Data is Everywhere. Insight is Rare.
From predicting disease outbreaks to identifying patterns in environmental exposures, Machine Learning (ML) is no longer a "future technology"—it is an essential tool for the modern health researcher. This workshop bridges the gap between raw data and actionable public health solutions.
Why this workshop?
- The Power of Prediction: Move beyond traditional statistics to build models that forecast outcomes.
- Competitive Advantage: Gain the technical literacy required for high-impact publishing and modern research grants.
- Transdisciplinary Application: Learn use cases ranging from disease diagnosis to climate-related health risks.
Learn by Doing. Leave with Results.
Led by Vishal Midya, PhD, this is a hands-on technical workshop. We bypass the "black box" of AI, teaching you the statistical foundations and the practical coding skills needed to conduct independent research.
You should have some proficiency in R and R Studio.
- Technical Requirements: While we focus on making ML accessible, this is a "keyboard-on" workshop. Participants should have:
Curriculum Highlights
- Regression & Classification: The foundations of predictive modeling.
- Tree-Based Methods: Master Random Forests and decision trees.
- Supervised Learning: Discover hidden clusters in population health data.

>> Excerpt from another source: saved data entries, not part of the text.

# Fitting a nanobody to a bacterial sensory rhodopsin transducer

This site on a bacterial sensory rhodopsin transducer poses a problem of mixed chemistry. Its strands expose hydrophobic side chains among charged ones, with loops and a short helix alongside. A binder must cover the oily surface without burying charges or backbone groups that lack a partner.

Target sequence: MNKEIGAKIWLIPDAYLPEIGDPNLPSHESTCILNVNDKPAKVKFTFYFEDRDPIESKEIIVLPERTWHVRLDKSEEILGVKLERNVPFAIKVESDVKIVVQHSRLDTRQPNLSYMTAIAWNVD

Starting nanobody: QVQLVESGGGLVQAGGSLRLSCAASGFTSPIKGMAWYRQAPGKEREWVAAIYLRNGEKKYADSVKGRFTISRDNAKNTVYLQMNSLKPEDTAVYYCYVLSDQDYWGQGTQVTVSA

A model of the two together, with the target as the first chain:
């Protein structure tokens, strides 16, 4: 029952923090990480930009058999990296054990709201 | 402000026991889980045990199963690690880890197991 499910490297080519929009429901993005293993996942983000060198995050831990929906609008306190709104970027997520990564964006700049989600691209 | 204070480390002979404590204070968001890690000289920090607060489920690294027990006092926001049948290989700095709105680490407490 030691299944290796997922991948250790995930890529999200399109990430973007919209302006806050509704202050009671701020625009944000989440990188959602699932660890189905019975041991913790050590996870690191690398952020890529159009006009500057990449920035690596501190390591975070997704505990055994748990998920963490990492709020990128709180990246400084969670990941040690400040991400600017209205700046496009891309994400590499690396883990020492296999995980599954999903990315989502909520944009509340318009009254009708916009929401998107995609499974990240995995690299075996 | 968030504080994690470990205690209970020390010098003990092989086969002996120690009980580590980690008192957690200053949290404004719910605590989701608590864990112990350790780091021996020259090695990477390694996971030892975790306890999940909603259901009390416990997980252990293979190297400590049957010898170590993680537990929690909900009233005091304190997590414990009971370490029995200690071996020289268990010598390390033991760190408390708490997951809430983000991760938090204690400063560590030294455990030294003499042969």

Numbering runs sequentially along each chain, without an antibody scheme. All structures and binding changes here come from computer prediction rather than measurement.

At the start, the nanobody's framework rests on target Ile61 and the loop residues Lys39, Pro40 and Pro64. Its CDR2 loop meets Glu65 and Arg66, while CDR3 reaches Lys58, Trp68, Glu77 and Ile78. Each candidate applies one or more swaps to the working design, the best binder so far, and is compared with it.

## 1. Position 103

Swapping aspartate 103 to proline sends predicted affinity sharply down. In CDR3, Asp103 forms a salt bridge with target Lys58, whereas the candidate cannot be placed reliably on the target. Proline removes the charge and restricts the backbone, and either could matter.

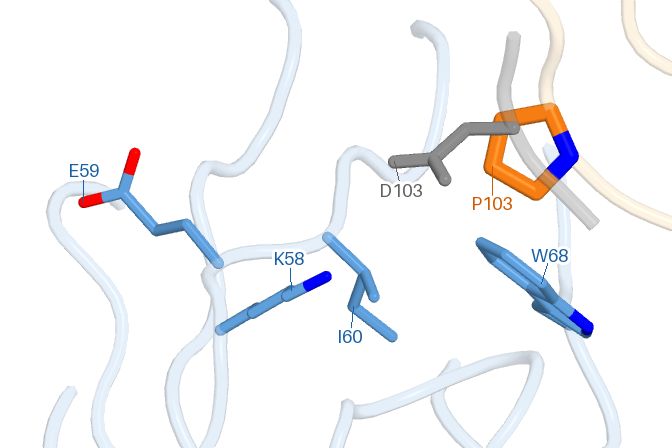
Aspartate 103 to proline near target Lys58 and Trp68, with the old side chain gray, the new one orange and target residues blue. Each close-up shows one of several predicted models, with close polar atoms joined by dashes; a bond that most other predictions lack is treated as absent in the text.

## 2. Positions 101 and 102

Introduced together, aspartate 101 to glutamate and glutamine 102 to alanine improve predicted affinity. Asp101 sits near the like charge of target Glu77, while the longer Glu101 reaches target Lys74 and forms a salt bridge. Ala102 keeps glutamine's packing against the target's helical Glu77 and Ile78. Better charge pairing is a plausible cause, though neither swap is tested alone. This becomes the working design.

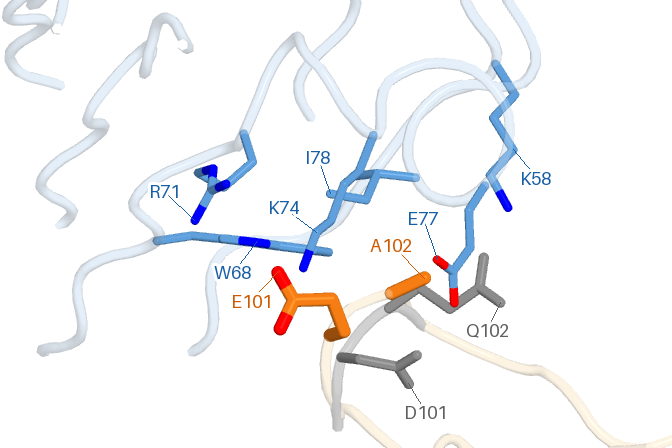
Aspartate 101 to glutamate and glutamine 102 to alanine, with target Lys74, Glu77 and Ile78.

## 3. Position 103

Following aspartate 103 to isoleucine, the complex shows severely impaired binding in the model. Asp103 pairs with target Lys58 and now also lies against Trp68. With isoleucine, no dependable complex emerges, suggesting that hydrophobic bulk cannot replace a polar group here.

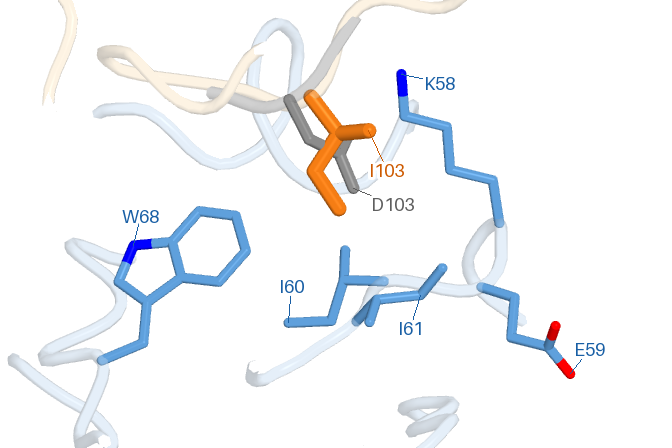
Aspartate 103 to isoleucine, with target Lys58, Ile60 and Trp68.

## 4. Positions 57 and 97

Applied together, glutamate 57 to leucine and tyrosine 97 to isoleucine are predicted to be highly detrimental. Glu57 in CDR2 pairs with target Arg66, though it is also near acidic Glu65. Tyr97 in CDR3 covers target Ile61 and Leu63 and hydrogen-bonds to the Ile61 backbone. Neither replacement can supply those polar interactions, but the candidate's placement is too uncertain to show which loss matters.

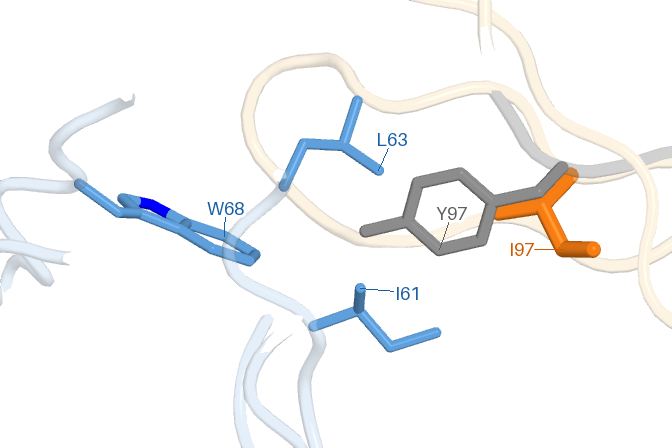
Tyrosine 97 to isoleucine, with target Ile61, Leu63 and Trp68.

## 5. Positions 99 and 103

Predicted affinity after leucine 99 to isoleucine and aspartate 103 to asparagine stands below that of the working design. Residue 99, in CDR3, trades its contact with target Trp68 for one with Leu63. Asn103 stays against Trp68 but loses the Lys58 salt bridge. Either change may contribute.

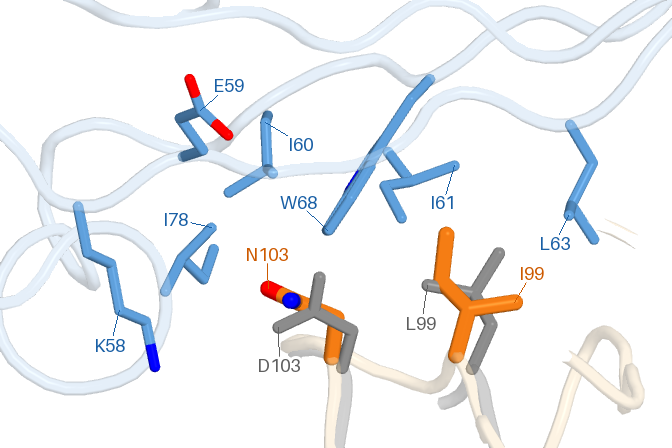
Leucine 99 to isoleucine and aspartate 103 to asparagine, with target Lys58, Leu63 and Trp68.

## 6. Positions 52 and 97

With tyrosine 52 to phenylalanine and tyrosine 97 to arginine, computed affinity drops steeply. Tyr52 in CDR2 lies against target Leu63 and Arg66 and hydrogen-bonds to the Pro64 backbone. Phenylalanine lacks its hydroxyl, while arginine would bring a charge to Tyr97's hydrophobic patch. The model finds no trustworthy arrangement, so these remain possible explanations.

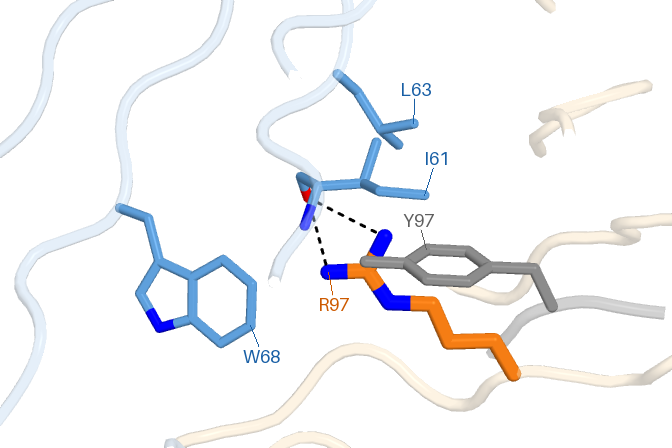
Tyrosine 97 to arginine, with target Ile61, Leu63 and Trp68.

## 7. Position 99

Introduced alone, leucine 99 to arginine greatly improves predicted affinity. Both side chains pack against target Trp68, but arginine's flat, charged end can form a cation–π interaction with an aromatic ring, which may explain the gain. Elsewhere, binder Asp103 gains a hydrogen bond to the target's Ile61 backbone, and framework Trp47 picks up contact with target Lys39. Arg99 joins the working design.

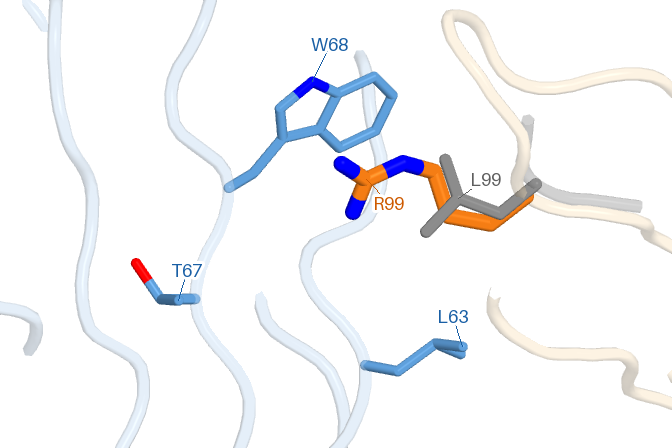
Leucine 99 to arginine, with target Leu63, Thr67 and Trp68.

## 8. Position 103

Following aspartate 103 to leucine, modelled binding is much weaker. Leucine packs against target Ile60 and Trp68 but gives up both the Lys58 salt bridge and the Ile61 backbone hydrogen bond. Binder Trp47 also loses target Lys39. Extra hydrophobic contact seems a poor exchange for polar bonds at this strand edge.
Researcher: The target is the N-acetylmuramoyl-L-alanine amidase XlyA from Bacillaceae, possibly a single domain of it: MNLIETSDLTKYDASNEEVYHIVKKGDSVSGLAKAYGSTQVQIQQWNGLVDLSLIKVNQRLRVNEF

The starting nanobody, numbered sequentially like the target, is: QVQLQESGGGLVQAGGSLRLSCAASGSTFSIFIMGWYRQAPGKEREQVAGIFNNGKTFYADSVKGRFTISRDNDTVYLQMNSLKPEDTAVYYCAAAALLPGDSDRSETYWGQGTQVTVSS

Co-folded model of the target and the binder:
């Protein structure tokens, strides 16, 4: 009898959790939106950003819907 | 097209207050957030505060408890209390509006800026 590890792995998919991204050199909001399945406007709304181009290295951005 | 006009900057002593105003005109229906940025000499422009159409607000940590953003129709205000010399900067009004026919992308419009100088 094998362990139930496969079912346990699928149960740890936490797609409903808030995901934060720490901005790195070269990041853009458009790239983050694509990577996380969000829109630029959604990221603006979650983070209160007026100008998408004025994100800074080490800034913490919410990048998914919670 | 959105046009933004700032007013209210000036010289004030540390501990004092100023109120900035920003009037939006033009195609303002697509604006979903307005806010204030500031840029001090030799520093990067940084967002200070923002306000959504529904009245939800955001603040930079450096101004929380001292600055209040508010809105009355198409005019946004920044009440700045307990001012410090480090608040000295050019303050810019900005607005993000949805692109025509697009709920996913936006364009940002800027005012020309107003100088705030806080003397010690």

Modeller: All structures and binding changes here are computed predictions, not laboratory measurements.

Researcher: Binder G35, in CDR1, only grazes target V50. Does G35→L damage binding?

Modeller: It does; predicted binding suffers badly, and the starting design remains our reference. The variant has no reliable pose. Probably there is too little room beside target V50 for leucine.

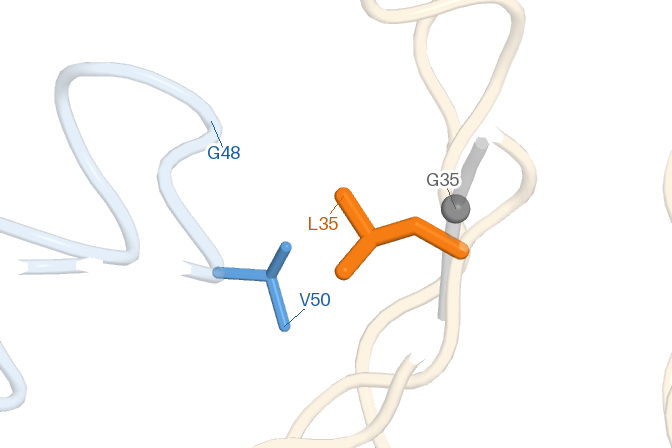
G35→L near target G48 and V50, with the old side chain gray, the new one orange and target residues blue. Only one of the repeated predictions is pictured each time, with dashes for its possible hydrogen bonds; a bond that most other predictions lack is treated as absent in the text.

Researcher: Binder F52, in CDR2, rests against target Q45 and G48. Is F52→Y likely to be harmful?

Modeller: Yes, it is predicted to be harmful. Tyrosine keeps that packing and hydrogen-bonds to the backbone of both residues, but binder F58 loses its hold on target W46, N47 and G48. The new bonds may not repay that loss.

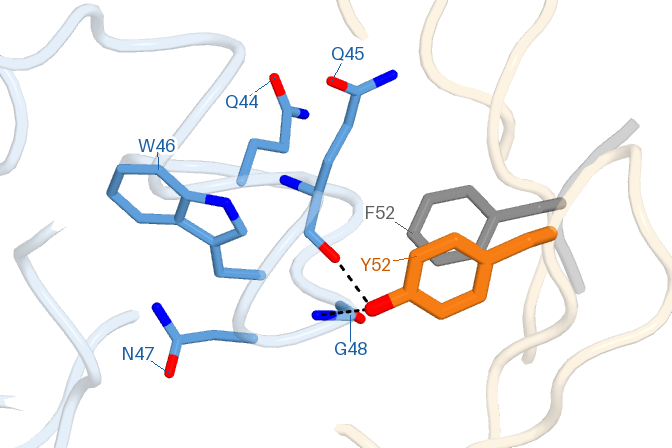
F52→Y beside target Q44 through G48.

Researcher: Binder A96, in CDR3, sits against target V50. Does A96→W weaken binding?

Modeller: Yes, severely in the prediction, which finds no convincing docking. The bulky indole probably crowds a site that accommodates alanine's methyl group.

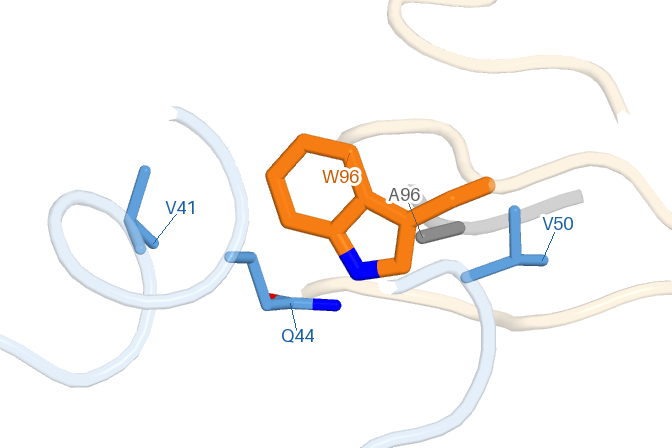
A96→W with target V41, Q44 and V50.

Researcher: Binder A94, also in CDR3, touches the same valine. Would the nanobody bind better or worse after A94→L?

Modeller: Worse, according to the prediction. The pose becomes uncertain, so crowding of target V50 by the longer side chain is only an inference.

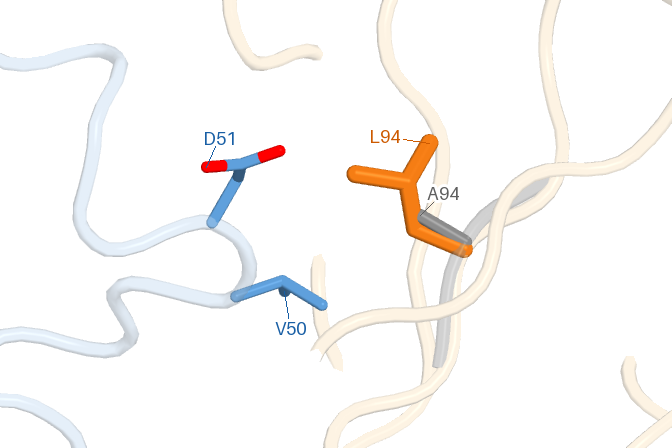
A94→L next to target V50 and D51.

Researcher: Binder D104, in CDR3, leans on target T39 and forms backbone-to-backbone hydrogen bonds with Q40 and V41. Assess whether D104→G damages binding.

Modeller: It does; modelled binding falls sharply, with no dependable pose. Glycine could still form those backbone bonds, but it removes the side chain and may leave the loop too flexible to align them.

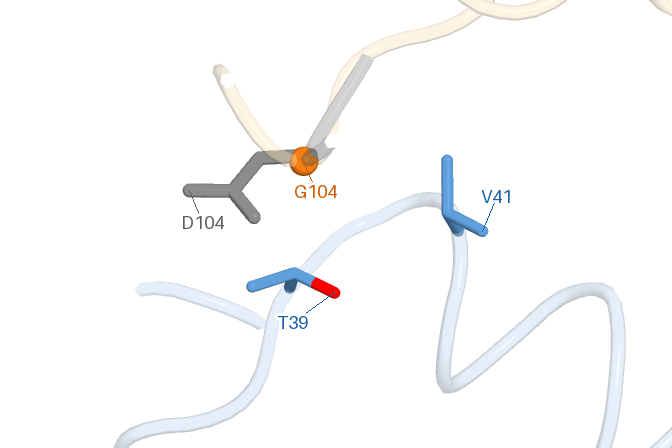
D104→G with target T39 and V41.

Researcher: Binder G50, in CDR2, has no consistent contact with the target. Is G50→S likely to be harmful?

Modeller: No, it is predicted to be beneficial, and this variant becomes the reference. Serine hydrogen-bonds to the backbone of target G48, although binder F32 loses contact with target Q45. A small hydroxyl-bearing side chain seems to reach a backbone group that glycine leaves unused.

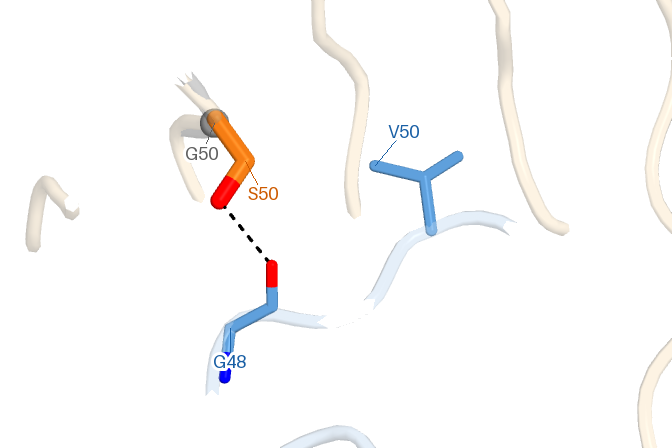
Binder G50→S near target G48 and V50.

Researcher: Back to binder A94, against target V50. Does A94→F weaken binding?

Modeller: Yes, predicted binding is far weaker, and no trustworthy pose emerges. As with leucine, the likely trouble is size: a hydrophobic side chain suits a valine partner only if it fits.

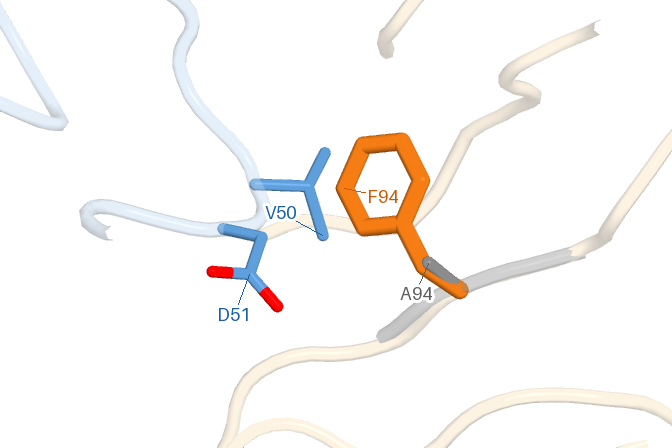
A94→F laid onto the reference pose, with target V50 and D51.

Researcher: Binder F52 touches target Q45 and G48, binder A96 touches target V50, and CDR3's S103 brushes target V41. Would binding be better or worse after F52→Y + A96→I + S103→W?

- Feature Engineering: Learn to prepare "messy" real-world data for high-performance models.
Learning Objectives
By the end of this workshop, participants should be able to:
- Build basic machine-learning models to solve public health problems.
- Have an advanced understanding of machine-learning methods, specifically when to use one and when not to use one.
- Understand the statistical underpinning of the models and how they can be modeled to address a public health problem.
- Have the knowledge and skill sets to develop and conduct their machine learning research projects independently.